In October, after the first deaths were reported, Farid Darrouf, imam of Montpellier’s main mosque, visited the Lunel congregation and was rejected, “aggressively”, by a group of young radicals. Since then, he has expressed growing concern about Lunel. “I recently learned that a small group of radical worshippers are boycotting the imam and pray in their own little group when they come to the mosque,” Darrouf told FRANCE 24.
Town councillor Barral recently went to the mosque parking lot to distribute campaign flyers, something he does for each election cycle. This time, he was surprised by the response.“When I held out pamphlets to some of the young men, they jumped back as if they didn’t want to touch them. I asked “What about the Republic?” and they said “We don’t vote,’’ Barral said. “They are going to be first to suffer when the FN wins.”
Solutions are with the Lunellois
On February 25, Vignal brought together a panel on the theme of "Islam and Fraternity" in neighbouring St. Christol. Dalil Boubakeur, head of the Grande Mosquée of Paris, headed the discussion, alongside Vignal and (peculiarly) the local Free Masons. Though Lunel was the focus of the discussion, there were few Lunellois. The mayor was noticeably absent. The new board of the mosque attended, but slipped out quickly after. No concrete plans of action were discussed.

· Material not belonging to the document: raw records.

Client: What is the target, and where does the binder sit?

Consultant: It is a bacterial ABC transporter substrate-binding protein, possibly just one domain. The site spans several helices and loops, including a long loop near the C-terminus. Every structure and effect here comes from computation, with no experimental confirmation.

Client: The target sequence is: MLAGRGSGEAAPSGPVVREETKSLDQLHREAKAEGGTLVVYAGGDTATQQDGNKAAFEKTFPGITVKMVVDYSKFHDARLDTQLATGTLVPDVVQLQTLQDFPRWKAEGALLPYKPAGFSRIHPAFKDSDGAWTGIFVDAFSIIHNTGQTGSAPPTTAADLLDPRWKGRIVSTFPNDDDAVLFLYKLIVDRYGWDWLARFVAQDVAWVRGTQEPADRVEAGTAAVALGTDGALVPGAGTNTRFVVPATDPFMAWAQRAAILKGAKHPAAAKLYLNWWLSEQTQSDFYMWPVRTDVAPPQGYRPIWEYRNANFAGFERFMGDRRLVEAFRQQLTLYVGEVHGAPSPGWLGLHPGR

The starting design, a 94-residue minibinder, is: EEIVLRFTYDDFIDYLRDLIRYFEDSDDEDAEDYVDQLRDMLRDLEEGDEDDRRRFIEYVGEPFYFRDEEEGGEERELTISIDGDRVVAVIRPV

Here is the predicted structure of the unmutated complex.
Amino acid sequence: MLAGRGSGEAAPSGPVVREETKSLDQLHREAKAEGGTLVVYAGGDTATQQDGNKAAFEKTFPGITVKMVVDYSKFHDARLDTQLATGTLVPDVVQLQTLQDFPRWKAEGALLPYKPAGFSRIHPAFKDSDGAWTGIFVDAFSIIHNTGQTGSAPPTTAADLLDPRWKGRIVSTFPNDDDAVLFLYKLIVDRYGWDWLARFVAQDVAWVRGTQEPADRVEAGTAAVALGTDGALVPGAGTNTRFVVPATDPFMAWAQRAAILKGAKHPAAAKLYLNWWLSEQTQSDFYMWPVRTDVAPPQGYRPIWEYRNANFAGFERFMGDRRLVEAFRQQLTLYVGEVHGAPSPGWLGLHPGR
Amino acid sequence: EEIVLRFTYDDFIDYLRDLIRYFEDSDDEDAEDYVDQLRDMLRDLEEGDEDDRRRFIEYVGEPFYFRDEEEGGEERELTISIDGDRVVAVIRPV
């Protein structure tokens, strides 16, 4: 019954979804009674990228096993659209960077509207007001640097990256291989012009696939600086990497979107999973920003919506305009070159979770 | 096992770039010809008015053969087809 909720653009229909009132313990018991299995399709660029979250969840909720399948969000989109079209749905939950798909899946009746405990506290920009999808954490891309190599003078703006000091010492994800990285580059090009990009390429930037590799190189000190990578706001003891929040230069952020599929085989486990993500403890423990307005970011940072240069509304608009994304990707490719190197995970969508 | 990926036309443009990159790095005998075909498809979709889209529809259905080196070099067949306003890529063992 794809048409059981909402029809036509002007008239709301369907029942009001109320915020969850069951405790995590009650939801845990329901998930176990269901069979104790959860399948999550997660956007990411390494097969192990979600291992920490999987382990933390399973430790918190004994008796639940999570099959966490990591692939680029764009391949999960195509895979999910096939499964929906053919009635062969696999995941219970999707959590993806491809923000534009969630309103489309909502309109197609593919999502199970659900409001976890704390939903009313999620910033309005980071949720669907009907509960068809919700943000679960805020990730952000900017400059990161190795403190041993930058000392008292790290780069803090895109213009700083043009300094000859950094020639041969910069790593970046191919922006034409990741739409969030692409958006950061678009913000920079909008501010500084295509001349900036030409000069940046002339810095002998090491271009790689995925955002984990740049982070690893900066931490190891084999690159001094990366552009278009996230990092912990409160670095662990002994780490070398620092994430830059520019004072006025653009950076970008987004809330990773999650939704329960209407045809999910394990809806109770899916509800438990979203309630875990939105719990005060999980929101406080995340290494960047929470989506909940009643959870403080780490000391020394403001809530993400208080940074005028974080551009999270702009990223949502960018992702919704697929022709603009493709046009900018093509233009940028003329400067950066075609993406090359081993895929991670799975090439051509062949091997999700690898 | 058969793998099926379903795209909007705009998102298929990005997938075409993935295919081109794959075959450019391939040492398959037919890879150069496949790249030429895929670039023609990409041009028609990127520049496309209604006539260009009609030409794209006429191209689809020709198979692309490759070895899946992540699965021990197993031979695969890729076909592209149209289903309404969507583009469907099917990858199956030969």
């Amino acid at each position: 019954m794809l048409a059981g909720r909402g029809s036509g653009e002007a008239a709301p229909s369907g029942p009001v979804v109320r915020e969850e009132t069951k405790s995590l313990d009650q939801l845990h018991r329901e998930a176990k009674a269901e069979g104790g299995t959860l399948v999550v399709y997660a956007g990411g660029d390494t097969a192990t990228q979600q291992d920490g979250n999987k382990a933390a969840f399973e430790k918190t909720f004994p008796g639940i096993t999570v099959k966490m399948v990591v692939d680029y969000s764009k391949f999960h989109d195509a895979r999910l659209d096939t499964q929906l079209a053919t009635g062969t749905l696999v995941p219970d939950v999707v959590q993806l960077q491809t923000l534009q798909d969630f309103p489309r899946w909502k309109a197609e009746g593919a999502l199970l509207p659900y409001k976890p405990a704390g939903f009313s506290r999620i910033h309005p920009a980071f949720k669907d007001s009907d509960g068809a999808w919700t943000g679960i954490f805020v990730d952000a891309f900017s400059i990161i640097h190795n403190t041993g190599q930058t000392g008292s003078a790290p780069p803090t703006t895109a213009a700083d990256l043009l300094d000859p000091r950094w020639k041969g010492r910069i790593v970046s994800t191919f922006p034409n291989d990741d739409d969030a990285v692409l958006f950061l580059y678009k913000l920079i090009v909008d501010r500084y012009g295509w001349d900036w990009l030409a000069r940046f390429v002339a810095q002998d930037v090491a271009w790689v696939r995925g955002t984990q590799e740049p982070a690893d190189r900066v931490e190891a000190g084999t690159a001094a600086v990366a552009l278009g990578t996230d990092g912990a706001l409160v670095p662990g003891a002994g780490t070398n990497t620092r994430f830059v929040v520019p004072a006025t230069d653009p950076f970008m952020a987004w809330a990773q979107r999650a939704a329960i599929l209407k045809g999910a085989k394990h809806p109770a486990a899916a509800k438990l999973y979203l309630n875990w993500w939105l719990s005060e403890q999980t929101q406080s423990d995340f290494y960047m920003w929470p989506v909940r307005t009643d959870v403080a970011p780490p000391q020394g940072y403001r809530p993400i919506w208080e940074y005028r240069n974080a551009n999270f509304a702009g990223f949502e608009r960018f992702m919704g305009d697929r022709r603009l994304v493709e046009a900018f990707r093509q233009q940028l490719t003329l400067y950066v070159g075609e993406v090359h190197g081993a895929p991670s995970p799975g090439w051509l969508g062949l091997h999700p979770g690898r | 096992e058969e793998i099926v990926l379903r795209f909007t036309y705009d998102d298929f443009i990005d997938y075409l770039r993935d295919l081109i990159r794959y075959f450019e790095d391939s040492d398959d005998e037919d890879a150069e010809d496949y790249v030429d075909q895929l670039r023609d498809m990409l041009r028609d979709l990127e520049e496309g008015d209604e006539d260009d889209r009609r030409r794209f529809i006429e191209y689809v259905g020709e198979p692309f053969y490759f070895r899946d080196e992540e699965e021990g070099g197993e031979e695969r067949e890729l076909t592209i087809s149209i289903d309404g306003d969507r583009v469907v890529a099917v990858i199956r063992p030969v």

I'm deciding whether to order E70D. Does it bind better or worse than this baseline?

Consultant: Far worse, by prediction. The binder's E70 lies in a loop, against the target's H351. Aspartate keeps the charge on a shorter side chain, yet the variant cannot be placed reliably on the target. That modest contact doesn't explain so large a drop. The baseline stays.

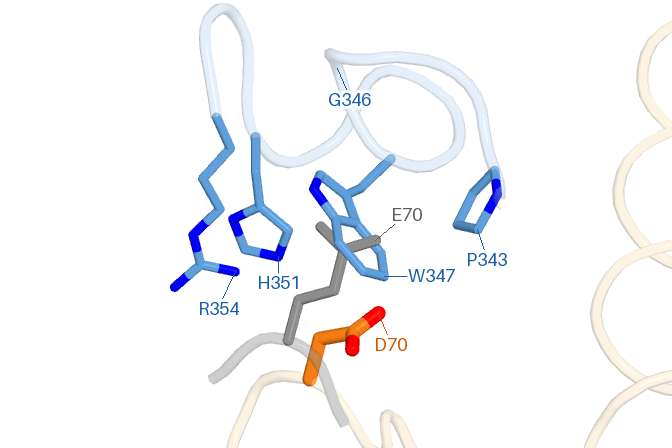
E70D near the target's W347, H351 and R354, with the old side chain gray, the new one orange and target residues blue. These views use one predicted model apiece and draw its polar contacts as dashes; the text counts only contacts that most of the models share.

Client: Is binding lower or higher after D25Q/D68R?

There aren't a lot of people who believe in the top-down solution. Years of experience have taught Akermi to rely on individuals in the community rather than on the state.
“The state committed a great error in excluding these populations and, in life, you can’t always make good your errors,” he said. “I think it will depend on parents and adults in the community. We can’t be lax with our children.”
Some residents are responding to the trauma in positive ways. Akermi is helping several young musicians channel their reactions to the events into songs. Other locals are dreaming up short films and festivals, hoping to ride Lunel’s negative media wave to promote positivity.
“It’s absolutely tragic what happened to those kids, but there’s a proverb that says someone’s distress can lead to good fortune for others,” Akermi said. “We’re hoping to use this tragedy to turn things around.”